A tiger used to pass near their house very frequently.
Lady pebet was frightened by the presence of the tiger. She felt unsafe for her children.
Her husband told her a plan to scare the tiger away.
So, the next time when the tiger passed by, mother pebet pinched her children to cry loudly.
Husband pebet loudly told his wife to keep the crying children quiet.
She answered to him that the children were asking her to give tiger meats at that odd time.
She said that she had given them some dried tiger meats but her children were demanding fresh tiger meats.
The pebet couple were talking loudly to make the tiger hear them.
Hearing those words, the tiger thought that those pebets were not normal pebets. Thus, he ran away and never came back.

== Meeting with a vulture ==
Once a pebet (ꯄꯦꯕꯦꯠ) and a vulture had a disagreement about who would be the next king of the birds. Vulture claimed he was the strongest and thus, he deserved to be the king. Pebet claimed that he was wiser than him, and thus, he deserved to be the king. Pebet called the vulture as a fool. The vulture got angry. He tried to kill the pebet.
He chased the pebet. The pebet flew among the "shaneibi" bamboo plants to save himself. As he had a small body, he fitted to be among the bamboo plants. The vulture forgot his own size. So, in anger, he flew among the bamboo plants towards the pebet.
He hit himself to the bamboo plants and died. Following the vulture's death, pebet became the king.

== In popular culture ==
A classic Meitei drama named "Pebet" (ꯄꯦꯕꯦꯠ) was directed by Heisnam Kanhailal. The story of the play was based on that of the pebet birds facing threat from a monk cat. In the particular play, the folktale was compared to the Hinduisation and Sanskritisation (domination of traditional Meitei culture by Hindu culture) in Manipur. It was performed in different international theatrical shows.
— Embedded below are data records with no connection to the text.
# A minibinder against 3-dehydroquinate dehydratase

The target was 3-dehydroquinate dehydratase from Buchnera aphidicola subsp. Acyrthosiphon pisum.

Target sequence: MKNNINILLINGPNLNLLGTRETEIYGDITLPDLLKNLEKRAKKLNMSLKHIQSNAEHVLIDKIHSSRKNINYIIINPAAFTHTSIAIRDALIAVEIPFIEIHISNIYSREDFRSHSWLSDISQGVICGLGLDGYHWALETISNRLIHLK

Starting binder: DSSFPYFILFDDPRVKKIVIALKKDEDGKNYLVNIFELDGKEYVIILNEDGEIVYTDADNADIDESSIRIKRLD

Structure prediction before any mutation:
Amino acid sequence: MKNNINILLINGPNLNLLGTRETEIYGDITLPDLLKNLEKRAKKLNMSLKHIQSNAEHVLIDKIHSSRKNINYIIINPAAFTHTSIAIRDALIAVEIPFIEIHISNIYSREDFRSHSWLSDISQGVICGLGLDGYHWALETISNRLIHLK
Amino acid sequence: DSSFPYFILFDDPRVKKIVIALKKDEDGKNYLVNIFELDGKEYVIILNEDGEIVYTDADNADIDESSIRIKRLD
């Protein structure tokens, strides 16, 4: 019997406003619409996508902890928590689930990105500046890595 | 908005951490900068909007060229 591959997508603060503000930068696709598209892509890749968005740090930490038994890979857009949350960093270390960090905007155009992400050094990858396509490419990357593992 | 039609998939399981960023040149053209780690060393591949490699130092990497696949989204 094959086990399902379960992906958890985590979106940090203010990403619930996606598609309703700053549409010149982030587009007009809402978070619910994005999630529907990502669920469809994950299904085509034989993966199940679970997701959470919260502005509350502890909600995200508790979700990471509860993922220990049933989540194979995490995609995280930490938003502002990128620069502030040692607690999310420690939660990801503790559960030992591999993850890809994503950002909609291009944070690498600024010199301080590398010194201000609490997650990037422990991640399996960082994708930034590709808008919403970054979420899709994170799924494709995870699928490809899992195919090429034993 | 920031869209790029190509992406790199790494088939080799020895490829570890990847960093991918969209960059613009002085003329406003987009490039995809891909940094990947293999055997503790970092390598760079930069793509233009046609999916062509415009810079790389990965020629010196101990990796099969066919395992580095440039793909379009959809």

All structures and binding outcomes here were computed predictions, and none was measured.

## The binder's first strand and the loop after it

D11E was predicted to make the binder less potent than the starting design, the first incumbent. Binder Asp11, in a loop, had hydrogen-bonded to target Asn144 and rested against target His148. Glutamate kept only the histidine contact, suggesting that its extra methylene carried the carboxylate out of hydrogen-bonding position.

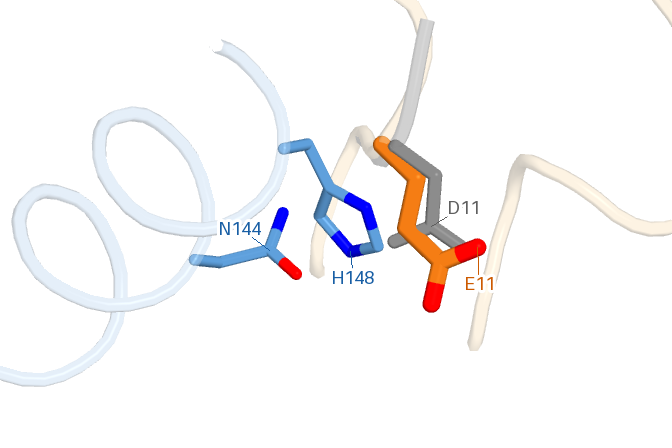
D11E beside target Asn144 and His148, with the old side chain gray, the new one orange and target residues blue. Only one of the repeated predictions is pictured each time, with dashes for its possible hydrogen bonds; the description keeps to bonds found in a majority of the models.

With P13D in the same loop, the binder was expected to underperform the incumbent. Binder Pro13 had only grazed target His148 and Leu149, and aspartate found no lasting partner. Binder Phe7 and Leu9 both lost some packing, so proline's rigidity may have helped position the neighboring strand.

It was first shown in the year 1976. It was shown in the Prithvi Theatre Festival in 2006. It was also shown in the International Theatre Conference 2015 of the International Federation for Theatre and Department of Theatre Arts, University of Hyderabad.
In 2017, the same play was performed in the Theatre Workshop of the Banga Bhavan Silchar, organised by the Bhabhikal, Silchar and the Sangeet Natak Akademi, Delhi.

In 2017, the same play was performed on the second day of the 19th Bharat Rang Mahotsav in India.

Heisnam Kanhailal portrayed his wife Sabitri Heisnam as the mother pebet in the play.